Returns: double - The value of Pi

Math.sign(x)#

Returns the sign of a number: -1, 0, or 1.

int s1 = Math.sign(42);     // 1
int s2 = Math.sign(-42);    // -1
int s3 = Math.sign(0);      // 0
double s4 = Math.sign(3.14);  // 1.0

Returns: Same type as input - The sign of the value

Math.min(a, b)#

Returns the smaller of two values.

int smaller = Math.min(10, 20);  // 10
double smaller2 = Math.min(3.14, 2.71);  // 2.71

Returns: Same type as input - The smaller value

Math.intOf(x)#

Converts a double to an integer, truncating toward zero.

maybe<int> i = Math.intOf(3.7);  // 3

Returns: maybe<int> - The integer value

Math.gcd(a, b)#

Returns the greatest common divisor of two integers.

int gcd1 = Math.gcd(20, 50);  // 10
int gcd2 = Math.gcd(10, 13);  // 1

Returns: int - The greatest common divisor

Type: complex and maybe#

Methods on complex number values. I added complex numbers because square roots of negative numbers shouldn't be an error -- they should just be complex.

conj()#

Returns the complex conjugate . The conjugate of a + bi is a - bi.

complex z = 3.0 + 4.0 * @i;  // 3 + 4i
complex conjZ = z.conj();     // 3 - 4i

Returns: complex - The complex conjugate

length()#

Returns the magnitude of the complex number -- sqrt(a^2 + b^2) per the Pythagorean theorem.

complex z = 3.0 + 4.0 * @i;
double len = z.length();  // 5.0  (3-4-5 triangle)

Returns: double - The magnitude of the complex number

re()#

Returns the real part.

complex z = 3.0 + 4.0 * @i;  // 3 + 4i
double real = z.re();         // 3.0

Returns: double - The real component

im()#

Returns the imaginary part.

complex z = 3.0 + 4.0 * @i;  // 3 + 4i
double imag = z.im();         // 4.0

Returns: double - The imaginary component

Random Number Generation#

Adama has built-in random number generation through the Random class. The random state is part of the document state, so it's deterministic during replay.

Random.genBoundInt(max)#

Generates a random integer in the range [0, max).

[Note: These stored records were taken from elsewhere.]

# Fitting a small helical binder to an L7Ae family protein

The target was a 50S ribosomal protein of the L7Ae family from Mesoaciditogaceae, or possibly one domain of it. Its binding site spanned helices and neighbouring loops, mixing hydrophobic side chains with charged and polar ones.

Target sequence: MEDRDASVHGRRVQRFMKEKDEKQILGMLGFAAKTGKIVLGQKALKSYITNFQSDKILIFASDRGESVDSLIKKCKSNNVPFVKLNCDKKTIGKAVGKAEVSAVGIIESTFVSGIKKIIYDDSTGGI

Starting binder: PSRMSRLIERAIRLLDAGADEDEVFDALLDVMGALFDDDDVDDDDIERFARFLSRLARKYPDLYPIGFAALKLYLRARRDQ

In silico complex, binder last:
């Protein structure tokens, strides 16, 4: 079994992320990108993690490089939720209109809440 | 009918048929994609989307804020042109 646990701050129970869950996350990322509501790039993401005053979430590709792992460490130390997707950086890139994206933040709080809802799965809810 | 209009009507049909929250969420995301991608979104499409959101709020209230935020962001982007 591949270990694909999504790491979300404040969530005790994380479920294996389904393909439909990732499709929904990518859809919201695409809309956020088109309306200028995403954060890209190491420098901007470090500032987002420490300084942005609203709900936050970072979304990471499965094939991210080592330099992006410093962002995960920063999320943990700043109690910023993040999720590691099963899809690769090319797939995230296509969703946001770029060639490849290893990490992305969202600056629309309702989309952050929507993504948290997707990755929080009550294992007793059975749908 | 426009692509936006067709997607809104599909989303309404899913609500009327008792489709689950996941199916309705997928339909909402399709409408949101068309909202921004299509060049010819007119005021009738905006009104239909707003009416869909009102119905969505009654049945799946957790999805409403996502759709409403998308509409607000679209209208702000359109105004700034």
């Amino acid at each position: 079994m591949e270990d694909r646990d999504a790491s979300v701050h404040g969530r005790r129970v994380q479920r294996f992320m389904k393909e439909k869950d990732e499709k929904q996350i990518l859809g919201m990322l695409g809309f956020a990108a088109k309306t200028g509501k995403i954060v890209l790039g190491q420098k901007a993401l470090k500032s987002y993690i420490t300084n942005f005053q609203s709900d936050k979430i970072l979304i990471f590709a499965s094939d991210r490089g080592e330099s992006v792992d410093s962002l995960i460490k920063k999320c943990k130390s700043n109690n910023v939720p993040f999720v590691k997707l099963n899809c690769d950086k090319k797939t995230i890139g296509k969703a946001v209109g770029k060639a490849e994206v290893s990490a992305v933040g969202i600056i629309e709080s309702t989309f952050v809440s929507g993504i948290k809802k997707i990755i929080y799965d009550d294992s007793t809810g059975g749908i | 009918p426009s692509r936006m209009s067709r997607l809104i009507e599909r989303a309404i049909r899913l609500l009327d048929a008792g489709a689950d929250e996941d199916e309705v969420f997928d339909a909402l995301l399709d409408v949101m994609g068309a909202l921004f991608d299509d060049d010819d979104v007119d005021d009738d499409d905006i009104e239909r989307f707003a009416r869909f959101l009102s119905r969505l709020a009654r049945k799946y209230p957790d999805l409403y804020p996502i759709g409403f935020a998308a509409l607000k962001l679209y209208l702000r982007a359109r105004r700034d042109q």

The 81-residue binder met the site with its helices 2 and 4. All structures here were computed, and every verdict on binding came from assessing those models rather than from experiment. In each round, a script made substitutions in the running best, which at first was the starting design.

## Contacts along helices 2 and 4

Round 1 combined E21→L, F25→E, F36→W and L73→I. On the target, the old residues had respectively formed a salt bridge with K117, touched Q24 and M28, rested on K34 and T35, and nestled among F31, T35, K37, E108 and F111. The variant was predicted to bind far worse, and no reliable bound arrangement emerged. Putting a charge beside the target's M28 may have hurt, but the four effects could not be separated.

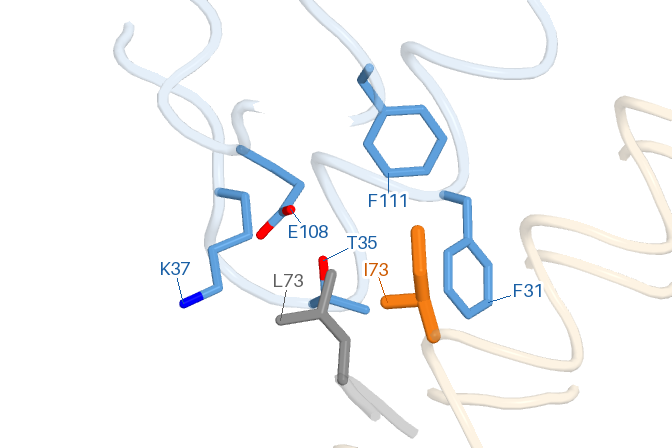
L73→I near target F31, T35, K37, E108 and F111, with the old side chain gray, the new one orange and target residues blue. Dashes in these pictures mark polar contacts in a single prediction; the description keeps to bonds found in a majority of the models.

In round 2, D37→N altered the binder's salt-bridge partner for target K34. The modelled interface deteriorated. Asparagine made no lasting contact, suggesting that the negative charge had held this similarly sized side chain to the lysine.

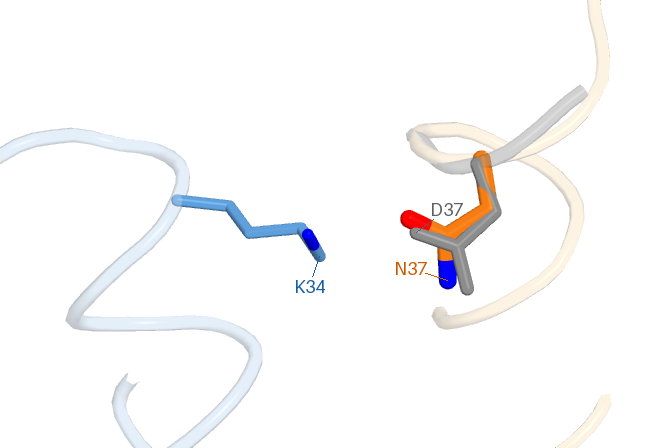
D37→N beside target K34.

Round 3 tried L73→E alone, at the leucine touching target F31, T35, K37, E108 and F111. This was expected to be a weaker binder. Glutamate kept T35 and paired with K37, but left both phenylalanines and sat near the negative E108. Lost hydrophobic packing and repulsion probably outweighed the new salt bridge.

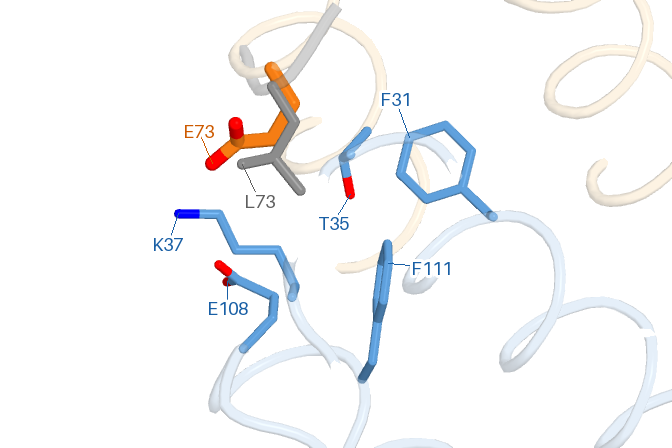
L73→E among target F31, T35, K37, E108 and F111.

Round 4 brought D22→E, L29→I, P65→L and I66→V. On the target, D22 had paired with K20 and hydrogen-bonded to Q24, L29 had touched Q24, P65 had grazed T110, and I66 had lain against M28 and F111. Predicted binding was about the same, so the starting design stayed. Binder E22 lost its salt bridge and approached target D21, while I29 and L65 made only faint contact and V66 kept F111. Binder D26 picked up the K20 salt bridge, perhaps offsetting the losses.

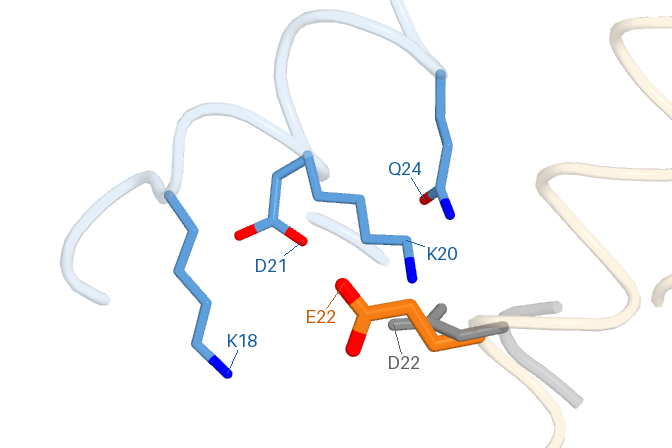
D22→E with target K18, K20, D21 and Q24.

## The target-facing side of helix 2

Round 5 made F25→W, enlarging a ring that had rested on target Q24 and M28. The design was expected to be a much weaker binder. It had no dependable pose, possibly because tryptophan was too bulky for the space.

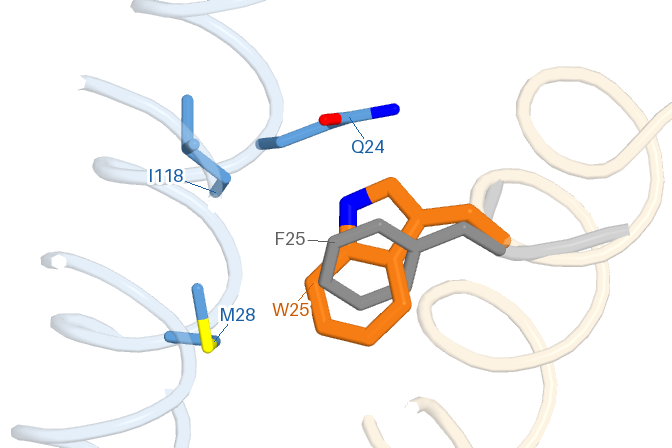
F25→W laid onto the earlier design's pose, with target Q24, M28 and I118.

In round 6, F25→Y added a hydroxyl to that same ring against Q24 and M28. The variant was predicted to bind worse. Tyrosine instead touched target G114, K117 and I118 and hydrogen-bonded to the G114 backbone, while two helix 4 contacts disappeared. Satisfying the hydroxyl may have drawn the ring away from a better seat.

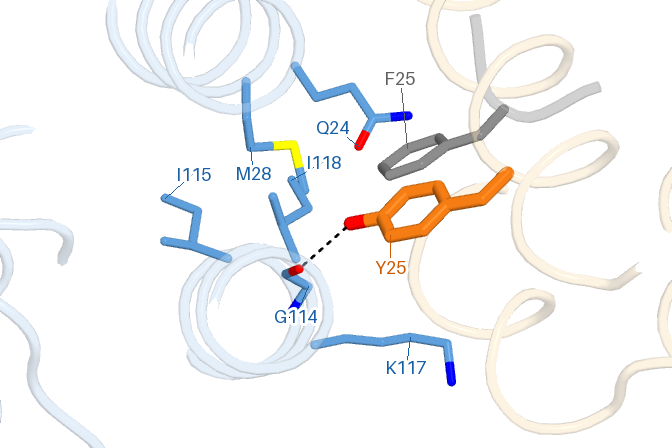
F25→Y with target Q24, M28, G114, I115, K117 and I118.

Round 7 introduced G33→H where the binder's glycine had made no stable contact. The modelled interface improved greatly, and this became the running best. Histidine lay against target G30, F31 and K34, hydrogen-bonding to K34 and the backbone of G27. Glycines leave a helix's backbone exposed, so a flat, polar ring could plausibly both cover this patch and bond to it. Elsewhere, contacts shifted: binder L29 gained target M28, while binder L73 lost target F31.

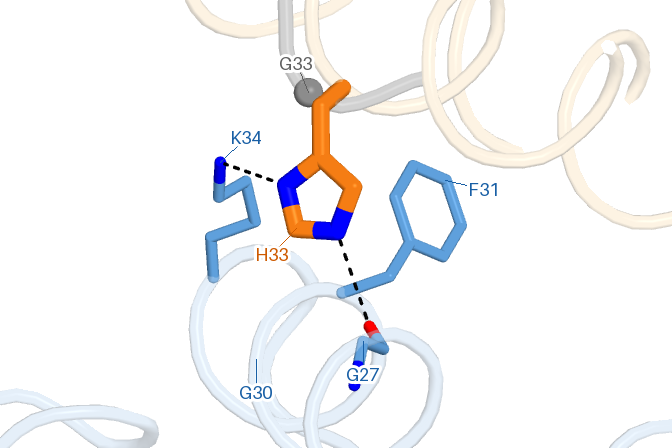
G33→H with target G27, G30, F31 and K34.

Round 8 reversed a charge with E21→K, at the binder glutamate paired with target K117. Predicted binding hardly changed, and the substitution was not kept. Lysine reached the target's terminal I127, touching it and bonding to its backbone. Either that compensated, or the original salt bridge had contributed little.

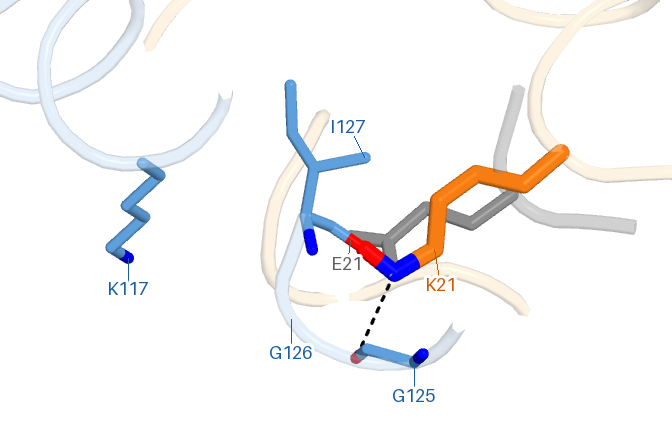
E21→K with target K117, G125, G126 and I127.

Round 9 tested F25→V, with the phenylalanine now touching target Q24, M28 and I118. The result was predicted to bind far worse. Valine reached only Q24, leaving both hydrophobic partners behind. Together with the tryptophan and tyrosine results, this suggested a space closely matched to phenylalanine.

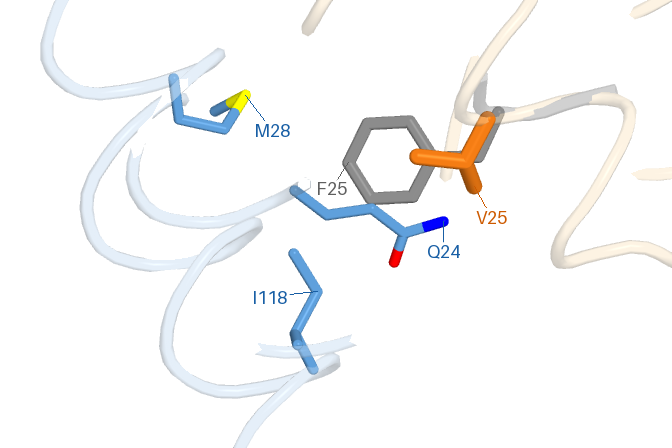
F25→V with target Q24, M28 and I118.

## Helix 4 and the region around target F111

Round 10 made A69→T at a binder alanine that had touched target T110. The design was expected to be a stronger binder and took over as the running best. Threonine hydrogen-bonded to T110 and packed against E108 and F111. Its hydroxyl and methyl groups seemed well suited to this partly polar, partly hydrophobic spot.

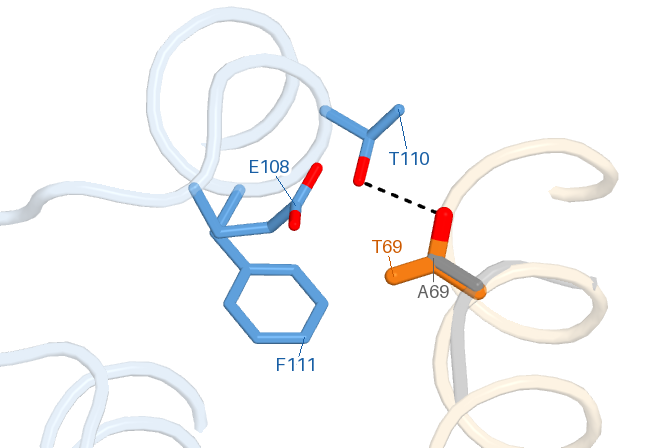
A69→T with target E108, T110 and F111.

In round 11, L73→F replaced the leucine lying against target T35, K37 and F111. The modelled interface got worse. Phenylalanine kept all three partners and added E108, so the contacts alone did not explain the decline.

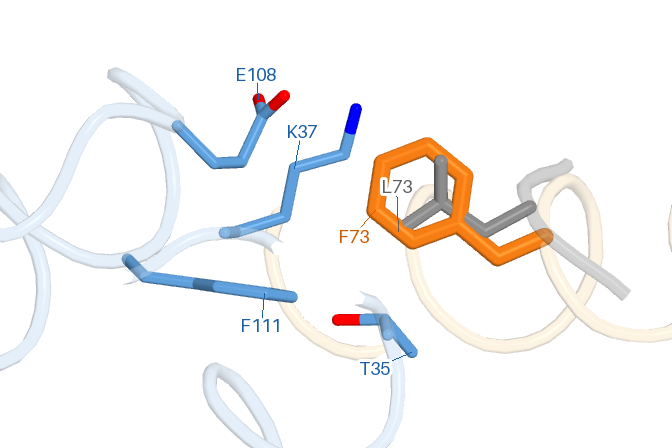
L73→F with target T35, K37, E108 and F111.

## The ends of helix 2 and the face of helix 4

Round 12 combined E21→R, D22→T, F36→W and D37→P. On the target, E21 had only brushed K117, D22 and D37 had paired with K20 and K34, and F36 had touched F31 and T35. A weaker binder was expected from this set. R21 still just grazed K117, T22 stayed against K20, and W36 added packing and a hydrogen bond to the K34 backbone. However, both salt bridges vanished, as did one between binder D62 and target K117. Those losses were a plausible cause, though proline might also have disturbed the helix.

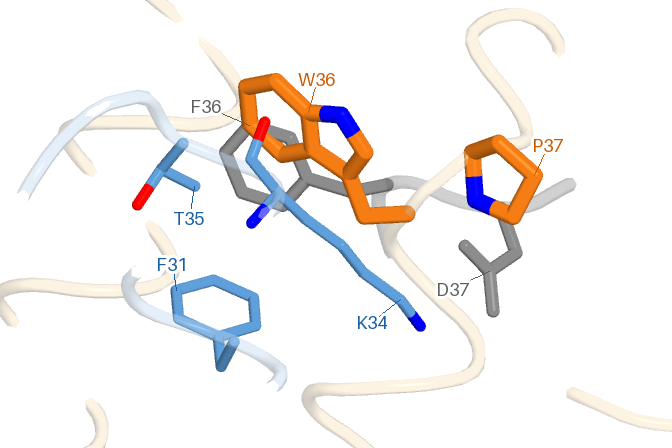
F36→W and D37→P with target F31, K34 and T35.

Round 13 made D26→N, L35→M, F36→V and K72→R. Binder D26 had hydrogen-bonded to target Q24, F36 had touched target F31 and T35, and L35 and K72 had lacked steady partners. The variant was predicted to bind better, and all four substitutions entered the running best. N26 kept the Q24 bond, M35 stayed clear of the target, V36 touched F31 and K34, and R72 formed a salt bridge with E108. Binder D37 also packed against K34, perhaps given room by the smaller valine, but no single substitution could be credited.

int roll = Random.genBoundInt(6);  // 0 to 5

Returns: int - A random integer in [0, max)

Random.genInt()#

Generates a random 32-bit integer. Useful for shuffling.

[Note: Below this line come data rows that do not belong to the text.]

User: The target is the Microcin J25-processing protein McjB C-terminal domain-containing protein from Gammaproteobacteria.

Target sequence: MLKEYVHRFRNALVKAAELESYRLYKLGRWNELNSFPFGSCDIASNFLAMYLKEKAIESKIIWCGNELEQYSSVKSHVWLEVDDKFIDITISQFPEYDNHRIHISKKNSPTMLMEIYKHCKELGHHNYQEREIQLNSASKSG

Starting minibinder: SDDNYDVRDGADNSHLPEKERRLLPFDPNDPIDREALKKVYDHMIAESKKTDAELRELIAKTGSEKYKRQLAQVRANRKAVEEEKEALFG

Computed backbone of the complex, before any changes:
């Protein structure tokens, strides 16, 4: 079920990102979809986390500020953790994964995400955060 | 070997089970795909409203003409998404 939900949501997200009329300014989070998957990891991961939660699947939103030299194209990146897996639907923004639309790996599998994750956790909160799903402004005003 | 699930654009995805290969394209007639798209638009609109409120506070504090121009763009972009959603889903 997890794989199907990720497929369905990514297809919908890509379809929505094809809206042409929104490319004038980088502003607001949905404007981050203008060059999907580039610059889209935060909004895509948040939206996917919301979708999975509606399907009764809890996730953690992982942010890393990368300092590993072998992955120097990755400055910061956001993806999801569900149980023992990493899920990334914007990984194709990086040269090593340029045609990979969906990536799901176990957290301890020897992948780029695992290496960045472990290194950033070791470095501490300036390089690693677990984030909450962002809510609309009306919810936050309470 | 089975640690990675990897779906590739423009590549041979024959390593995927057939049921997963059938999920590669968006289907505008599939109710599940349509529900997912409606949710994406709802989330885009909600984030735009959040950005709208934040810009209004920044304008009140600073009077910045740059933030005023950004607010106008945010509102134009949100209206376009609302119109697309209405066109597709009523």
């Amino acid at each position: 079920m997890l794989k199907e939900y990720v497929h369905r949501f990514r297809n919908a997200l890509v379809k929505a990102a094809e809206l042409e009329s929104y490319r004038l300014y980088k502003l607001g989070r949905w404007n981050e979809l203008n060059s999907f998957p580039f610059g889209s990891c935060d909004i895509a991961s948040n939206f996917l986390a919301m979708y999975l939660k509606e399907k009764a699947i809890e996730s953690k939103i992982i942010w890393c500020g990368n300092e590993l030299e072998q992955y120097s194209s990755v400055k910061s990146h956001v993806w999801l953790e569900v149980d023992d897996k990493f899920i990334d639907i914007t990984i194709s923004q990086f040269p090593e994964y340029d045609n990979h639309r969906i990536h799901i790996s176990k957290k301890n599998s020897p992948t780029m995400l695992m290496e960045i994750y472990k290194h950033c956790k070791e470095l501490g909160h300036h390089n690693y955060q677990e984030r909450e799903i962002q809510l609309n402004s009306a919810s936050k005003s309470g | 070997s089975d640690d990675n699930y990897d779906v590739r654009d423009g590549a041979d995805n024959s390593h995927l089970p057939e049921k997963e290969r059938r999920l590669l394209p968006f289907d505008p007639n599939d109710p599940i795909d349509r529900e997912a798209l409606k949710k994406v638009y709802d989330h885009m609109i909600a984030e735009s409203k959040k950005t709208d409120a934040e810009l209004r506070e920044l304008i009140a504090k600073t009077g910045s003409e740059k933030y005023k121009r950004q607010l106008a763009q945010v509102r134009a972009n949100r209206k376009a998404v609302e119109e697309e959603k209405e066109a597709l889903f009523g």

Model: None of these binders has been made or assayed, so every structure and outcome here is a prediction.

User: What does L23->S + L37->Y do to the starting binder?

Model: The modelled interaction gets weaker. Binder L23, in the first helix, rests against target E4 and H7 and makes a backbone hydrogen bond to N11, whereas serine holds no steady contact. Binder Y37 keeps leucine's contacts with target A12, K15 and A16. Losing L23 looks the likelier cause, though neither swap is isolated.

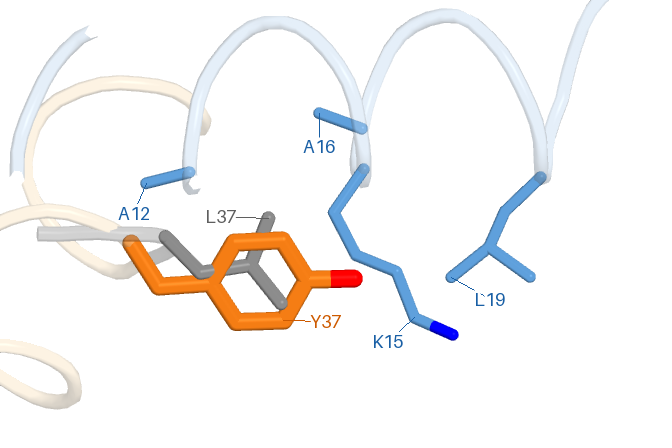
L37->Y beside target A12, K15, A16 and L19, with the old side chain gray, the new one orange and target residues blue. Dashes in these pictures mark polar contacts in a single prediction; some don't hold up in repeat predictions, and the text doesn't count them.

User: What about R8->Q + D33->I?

int randomValue = Random.genInt();

Returns: int - A random integer

Here's a common pattern -- shuffling a table by assigning random ordering values:

record Card {
  public int id;
  public int ordering;
}

table<Card> deck;

procedure shuffle() {
  (iterate deck).ordering = Random.genInt();
}

Method Summary Tables#

Integer Types#

Floating Point#

Complex Numbers#

Trigonometric and Utility Functions#

Random Generation#

Division Safety#

It is worth noting that division in Adama always returns maybe<T>. This handles division by zero at the type level rather than crashing at runtime:

procedure foo() {
  int a = 10;
  int b = 0;
  maybe<double> result = a / b;  // Empty (division by zero)

  if (result as value) {
    // Safe to use value here
  }
}

This applies to both integer and floating-point division.